И в памяти стала выплывать с ненужными подробностями та, старая, а для памяти вечно новая жестокая картина его собственного детства.

…Осенью двадцатого года, распродав что было можно — самодельную деревянную кровать, две табуретки, ну еще рукомойник, топор, чугунок, лоханку, старые плошки, поварешки, — мать Петькина прикрыла дверь своей комнатушки, расположенной в конце сырого, уже разваливающегося вонючего барака и, перекрестившись, опасливо поглядела на темную, предрассветную улочку города.

— Подем. А то пока-то…

Шагали все утро, весь день по безлюдной подстывающей дороге, по обе стороны которой стоял затихший перед зимними холодами печальный сосняк. Поздно вечером, вконец измочаленные, едва держась на ногах, притопали наконец-то в заводской поселок, разбросанный в ложбине между тупоносых гор, у Чусовой. Здесь жила материна тетка, она была одинока, давно звала их к себе, обещая сытую жизнь и спокой.

— Да не стони ты, ирод! — злилась мать. — Я вон хуже тебя ухайдакалась, да ничего. Заулок вот пройдем, и там будет изба ее.

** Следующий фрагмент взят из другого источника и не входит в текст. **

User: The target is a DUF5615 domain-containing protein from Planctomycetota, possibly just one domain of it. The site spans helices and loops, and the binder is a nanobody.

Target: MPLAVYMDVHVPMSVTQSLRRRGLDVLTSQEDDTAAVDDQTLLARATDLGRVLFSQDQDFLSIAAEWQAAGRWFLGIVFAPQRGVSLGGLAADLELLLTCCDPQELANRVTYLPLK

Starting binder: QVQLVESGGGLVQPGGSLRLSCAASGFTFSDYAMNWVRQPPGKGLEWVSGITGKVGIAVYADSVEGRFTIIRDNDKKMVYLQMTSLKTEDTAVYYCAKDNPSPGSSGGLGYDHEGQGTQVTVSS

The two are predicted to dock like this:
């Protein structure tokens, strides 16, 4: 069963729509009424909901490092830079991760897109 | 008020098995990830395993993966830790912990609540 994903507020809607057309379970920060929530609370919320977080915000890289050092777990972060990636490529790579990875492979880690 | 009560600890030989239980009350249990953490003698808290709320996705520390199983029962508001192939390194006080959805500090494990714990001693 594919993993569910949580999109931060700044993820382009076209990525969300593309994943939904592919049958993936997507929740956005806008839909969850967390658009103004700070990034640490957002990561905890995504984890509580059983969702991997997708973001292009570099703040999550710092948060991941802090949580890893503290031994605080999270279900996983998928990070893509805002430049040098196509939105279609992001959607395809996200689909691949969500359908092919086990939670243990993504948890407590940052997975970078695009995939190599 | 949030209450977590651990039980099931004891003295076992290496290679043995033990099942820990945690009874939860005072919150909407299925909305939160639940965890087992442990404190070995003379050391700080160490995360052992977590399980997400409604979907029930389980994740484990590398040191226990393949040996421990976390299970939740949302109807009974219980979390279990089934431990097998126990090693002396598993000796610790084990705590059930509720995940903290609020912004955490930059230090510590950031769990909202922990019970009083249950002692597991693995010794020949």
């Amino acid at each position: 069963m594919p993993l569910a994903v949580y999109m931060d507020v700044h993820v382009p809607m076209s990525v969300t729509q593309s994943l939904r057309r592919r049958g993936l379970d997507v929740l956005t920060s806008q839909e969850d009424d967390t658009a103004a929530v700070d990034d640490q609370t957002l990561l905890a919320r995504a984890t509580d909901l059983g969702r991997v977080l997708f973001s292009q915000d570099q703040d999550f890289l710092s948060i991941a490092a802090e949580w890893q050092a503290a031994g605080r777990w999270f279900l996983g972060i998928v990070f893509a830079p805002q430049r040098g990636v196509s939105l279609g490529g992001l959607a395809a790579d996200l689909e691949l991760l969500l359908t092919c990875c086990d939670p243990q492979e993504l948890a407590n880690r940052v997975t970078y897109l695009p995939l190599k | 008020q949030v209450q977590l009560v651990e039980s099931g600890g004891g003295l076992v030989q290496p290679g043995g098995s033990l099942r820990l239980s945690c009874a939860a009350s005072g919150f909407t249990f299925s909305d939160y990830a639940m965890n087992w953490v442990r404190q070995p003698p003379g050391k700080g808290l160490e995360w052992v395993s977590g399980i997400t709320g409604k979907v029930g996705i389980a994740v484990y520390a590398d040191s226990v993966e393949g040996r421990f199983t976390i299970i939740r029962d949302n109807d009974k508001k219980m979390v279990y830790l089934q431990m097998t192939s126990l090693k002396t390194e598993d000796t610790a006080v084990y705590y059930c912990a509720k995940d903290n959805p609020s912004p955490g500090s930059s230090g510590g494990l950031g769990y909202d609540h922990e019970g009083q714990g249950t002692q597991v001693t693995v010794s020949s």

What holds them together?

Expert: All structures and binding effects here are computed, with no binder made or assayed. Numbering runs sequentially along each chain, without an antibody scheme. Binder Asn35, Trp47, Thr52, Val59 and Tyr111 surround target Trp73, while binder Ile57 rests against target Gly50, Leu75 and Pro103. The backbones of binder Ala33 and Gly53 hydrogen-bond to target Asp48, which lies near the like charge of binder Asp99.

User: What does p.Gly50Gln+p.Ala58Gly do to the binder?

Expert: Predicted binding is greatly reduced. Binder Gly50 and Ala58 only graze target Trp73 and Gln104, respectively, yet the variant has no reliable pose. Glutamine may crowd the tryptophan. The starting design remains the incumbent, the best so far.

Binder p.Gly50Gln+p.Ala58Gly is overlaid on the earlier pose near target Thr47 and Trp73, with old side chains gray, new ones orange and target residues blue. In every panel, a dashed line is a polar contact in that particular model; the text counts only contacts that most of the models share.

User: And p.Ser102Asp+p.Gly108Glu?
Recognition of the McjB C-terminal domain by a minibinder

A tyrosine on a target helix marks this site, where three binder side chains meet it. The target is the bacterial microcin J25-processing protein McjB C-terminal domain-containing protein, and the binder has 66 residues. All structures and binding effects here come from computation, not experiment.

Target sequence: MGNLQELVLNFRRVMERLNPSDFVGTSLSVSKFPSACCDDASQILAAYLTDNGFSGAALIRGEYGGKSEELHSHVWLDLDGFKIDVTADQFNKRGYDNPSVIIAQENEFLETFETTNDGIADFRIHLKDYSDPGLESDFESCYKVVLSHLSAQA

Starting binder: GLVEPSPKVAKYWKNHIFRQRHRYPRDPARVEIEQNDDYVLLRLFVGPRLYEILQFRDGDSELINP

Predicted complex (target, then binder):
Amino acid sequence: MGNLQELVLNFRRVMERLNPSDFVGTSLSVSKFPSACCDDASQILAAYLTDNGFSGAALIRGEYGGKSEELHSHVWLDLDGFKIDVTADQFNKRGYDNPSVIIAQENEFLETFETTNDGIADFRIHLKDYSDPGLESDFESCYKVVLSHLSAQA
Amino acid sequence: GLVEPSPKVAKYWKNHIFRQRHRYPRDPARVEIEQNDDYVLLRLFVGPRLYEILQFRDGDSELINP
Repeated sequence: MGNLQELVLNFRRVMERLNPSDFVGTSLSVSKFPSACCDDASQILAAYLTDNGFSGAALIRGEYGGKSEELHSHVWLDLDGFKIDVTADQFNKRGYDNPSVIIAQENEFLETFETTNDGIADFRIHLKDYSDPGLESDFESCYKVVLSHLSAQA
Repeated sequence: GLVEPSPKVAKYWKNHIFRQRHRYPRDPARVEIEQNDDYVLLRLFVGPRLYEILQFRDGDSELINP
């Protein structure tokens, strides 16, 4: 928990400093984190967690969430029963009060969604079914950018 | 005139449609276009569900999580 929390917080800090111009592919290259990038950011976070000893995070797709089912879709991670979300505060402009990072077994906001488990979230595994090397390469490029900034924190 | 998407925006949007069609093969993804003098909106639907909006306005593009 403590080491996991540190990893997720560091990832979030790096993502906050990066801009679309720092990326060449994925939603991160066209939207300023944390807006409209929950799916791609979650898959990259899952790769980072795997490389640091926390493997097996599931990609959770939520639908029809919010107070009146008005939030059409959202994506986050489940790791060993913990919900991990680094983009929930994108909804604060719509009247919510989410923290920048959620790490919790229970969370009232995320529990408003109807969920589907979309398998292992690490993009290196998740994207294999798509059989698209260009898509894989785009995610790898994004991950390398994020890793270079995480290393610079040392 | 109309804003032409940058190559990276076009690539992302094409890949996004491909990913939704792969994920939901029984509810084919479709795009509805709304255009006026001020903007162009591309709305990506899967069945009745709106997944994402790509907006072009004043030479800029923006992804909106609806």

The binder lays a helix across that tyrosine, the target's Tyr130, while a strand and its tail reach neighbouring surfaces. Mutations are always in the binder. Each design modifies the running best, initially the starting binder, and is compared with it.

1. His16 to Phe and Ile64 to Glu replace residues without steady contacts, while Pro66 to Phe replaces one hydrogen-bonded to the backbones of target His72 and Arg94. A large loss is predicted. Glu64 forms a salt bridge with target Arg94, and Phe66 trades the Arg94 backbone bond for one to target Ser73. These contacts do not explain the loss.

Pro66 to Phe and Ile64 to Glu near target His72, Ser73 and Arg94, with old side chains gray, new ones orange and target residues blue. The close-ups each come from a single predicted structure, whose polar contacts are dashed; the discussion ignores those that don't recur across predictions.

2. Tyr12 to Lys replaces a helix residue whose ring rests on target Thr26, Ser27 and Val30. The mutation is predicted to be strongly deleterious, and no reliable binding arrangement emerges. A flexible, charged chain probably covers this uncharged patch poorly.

Улица пустынна, тиха, в стылой темноте дегтярными пятнами выделяются избы, амбарушки, сараи, хлева. В северной стороне вспыхнуло над поселком красноватое зарево. Петька испугался было (уж не пожар ли?), но мать сердито бормотнула:

— Иди, иди, это от мартена. Завод тамока.

Два оконца теткиной избушки закрыты ставнями. Закрыты и ворота. Мать распахнула ставни, постучала. Женский голос спросил недовольно из темноты:

— Кто там? Ково нада?

— Где тетка Лиза?

За окном помедлили, потом к стеклу приникло чье-то лицо, не разберешь, старое или молодое. Видно только, что широкое.

— А ты кто?

— Я племянница, Нюрка.

— Она ж померла. Летом ишо.

— Как померла? Ты че буровишь-то? — испуганно сказала мать и уже другим голосом — тревожно и громко: — Теть Лиз!

— Ну че орешь-то? Говорю, померла, значит, померла.

— Ой, господи! Да врешь ты.

— Опять двадцать пять.

— А когда померла?

— Я ж сказала: летом.

— А от чего?

— А бог его знает. Взяла да и померла.

— Открой хоть нам.

— Я больная. — И в самом деле, голос какой-то необычный — хриплый, надсадный. Даже слышно, как она там, у себя в избе, тяжело дышит. — У меня тоже мужик третьего дня помер. — Заревела.

Пока мать переговаривалась, Петька сидел на завалинке.

— Вставай, подем.

— Куда?

— На кудыкину гору. — Зло сказала, Петька даже испугался. — Иди, черти б тебя побрали. Навязался на мою шею.